= PROBLEM STATEMENT =
Begin the copy at the line containing "## Design 4" in the data below and end it at the line containing "## Design 7", keeping each line exact and leaving out pictures.

= RECORD EXTRACTS =
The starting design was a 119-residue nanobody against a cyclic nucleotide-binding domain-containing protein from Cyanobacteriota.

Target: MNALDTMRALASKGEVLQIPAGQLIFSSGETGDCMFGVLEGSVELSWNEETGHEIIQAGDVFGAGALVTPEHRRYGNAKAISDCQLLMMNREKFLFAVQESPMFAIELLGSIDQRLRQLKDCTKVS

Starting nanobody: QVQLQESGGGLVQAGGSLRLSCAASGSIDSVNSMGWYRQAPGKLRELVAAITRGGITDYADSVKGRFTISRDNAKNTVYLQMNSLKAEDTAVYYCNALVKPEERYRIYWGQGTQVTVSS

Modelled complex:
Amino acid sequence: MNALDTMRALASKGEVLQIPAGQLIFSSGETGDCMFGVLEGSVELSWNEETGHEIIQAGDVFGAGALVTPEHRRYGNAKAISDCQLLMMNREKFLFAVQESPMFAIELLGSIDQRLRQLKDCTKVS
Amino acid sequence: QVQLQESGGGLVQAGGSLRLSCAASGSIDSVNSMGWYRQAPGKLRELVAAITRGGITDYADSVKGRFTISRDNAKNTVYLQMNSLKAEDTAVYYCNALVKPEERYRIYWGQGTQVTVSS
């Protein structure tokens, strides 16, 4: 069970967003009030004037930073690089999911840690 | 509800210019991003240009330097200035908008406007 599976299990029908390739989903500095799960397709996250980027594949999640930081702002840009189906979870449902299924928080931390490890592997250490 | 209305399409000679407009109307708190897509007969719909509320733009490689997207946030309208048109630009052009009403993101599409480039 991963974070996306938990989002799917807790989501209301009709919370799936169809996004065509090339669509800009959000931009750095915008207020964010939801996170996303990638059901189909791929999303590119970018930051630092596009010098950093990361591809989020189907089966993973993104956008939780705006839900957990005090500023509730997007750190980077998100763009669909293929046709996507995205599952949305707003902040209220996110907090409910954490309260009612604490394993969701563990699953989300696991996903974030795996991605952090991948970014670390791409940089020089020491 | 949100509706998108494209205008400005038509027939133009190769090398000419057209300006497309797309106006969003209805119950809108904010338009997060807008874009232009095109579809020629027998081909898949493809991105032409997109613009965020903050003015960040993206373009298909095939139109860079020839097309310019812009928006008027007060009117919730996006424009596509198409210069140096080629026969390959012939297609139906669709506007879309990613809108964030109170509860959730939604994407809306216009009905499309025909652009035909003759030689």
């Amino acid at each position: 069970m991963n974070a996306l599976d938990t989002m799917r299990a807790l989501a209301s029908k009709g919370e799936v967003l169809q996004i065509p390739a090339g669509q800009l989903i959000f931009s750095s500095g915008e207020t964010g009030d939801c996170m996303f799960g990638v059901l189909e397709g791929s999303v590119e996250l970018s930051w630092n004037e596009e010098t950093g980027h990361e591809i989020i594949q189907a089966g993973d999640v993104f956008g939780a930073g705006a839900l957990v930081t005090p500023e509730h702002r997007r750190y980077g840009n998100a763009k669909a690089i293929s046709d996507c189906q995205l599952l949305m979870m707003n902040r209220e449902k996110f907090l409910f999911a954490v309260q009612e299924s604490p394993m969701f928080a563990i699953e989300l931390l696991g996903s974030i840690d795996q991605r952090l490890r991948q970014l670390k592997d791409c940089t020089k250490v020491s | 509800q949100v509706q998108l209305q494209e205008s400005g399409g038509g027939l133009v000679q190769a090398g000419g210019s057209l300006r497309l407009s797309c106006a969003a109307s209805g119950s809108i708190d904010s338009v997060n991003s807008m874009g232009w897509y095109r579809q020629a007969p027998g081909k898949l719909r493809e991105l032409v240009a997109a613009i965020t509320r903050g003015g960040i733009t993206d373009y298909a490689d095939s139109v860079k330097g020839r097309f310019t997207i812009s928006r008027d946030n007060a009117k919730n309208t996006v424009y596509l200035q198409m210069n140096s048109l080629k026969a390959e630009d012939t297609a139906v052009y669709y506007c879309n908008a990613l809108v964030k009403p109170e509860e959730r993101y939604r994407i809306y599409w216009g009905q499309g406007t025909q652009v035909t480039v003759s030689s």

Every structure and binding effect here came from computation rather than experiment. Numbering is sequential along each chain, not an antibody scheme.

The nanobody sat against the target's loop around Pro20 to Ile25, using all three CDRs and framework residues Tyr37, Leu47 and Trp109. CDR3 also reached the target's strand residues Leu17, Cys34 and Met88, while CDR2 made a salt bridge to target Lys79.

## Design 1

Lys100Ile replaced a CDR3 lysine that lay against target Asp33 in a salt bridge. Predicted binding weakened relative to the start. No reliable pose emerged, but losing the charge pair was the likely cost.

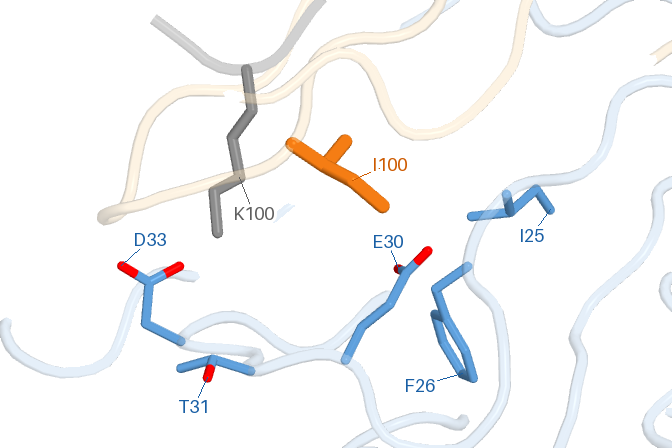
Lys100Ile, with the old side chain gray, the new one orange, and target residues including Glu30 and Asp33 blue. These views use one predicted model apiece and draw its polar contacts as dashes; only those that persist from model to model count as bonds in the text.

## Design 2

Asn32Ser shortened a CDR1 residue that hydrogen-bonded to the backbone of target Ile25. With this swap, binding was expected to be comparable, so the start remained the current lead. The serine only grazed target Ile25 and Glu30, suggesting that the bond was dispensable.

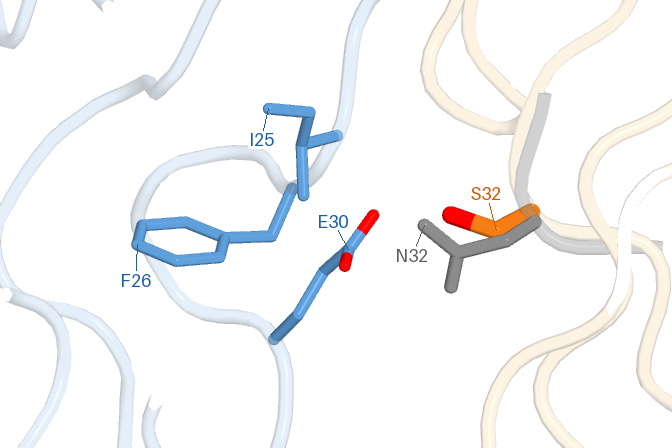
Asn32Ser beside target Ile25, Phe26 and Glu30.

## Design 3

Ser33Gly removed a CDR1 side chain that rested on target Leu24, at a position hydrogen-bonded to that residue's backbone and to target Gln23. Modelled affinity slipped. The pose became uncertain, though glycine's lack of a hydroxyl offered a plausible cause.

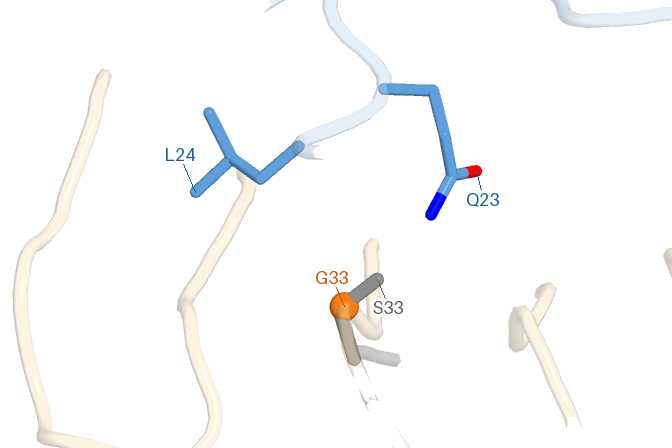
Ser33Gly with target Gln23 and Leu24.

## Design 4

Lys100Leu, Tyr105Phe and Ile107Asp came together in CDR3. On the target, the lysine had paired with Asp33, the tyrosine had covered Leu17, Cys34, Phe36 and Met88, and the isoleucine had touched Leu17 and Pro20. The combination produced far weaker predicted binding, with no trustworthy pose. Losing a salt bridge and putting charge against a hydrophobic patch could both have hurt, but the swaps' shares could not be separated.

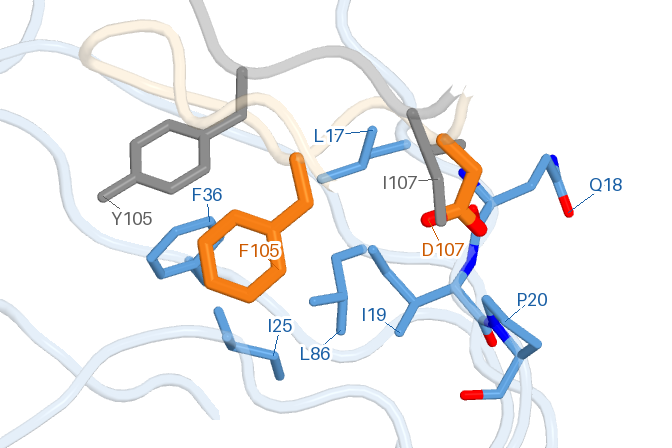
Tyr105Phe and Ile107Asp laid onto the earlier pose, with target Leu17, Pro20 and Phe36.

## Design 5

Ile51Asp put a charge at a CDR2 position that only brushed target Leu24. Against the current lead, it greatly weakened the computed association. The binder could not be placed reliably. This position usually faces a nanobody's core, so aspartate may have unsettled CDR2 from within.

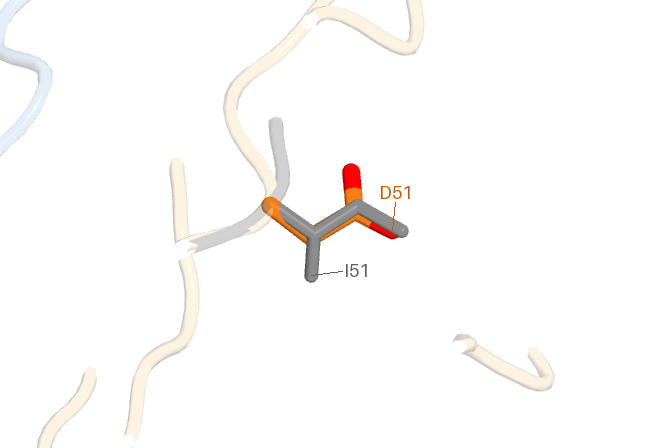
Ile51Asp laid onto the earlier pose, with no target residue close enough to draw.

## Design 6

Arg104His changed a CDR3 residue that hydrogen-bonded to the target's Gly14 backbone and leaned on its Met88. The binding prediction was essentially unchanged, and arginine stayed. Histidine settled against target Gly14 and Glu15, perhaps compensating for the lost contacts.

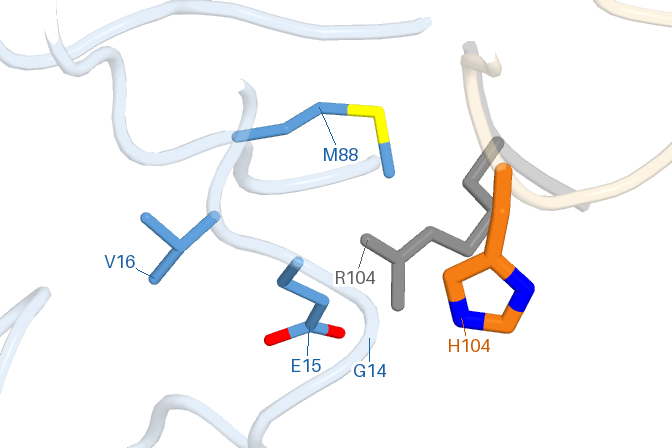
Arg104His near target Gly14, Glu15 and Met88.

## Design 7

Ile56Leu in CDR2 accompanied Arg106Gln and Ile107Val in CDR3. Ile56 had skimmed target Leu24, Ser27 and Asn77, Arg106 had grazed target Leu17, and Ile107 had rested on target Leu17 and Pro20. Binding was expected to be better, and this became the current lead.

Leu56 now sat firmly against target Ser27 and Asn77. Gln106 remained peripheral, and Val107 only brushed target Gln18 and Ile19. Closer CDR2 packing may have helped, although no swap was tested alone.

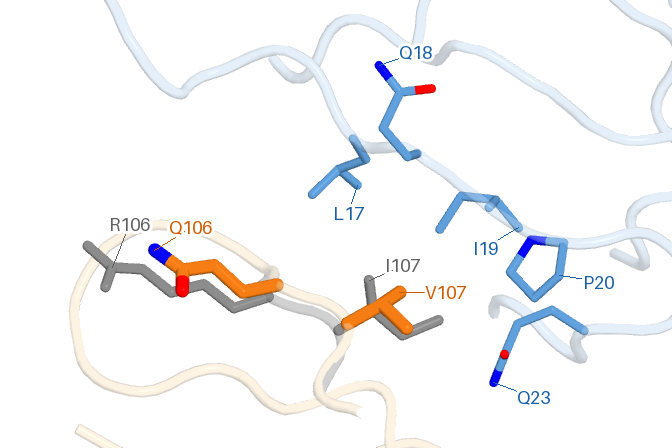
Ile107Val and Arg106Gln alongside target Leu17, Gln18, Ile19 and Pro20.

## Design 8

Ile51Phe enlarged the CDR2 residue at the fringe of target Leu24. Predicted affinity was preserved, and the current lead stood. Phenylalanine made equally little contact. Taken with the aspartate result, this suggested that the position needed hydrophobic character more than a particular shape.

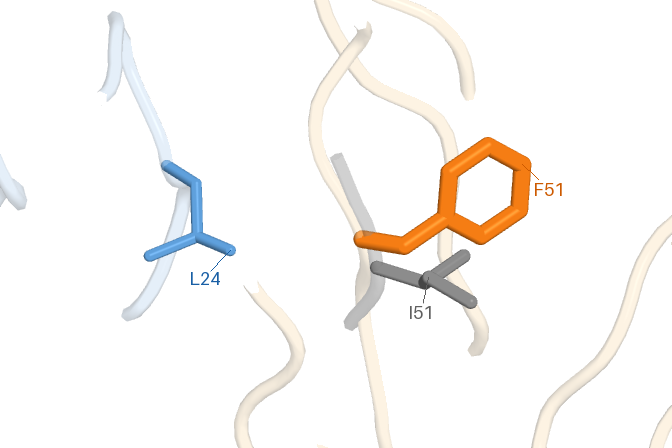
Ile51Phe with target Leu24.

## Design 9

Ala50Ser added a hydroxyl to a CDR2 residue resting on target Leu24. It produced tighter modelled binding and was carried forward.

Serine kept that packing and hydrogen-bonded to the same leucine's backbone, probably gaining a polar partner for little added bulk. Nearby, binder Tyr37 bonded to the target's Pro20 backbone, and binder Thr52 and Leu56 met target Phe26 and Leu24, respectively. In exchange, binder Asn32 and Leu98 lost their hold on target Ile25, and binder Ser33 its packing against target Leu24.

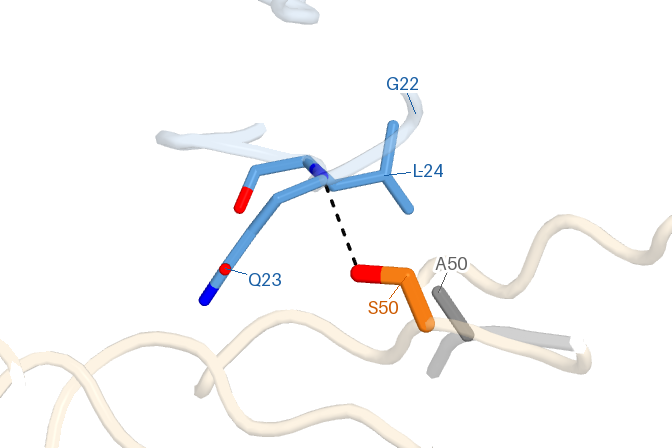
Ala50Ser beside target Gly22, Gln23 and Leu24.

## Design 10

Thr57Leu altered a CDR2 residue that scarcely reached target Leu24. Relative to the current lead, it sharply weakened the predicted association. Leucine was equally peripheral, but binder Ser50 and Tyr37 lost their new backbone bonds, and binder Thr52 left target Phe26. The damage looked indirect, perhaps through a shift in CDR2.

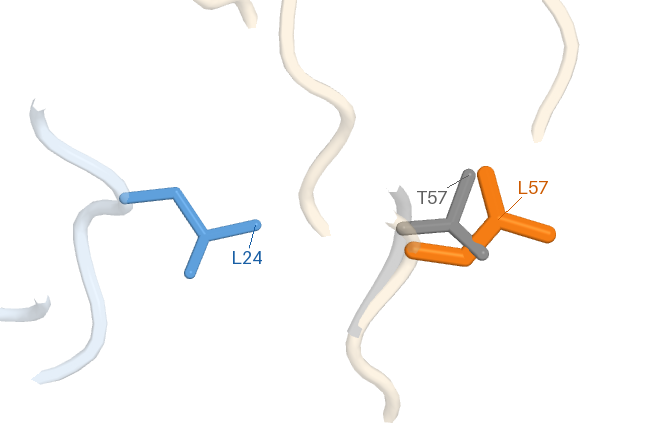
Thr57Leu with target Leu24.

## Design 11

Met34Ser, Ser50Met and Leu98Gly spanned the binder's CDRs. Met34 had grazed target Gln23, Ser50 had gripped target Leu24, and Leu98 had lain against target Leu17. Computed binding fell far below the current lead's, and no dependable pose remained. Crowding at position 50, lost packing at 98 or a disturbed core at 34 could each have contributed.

= YOUR RESPONSE =
## Design 4

Lys100Leu, Tyr105Phe and Ile107Asp came together in CDR3. On the target, the lysine had paired with Asp33, the tyrosine had covered Leu17, Cys34, Phe36 and Met88, and the isoleucine had touched Leu17 and Pro20. The combination produced far weaker predicted binding, with no trustworthy pose. Losing a salt bridge and putting charge against a hydrophobic patch could both have hurt, but the swaps' shares could not be separated.

Tyr105Phe and Ile107Asp laid onto the earlier pose, with target Leu17, Pro20 and Phe36.

## Design 5

Ile51Asp put a charge at a CDR2 position that only brushed target Leu24. Against the current lead, it greatly weakened the computed association. The binder could not be placed reliably. This position usually faces a nanobody's core, so aspartate may have unsettled CDR2 from within.

Ile51Asp laid onto the earlier pose, with no target residue close enough to draw.

## Design 6

Arg104His changed a CDR3 residue that hydrogen-bonded to the target's Gly14 backbone and leaned on its Met88. The binding prediction was essentially unchanged, and arginine stayed. Histidine settled against target Gly14 and Glu15, perhaps compensating for the lost contacts.

Arg104His near target Gly14, Glu15 and Met88.

## Design 7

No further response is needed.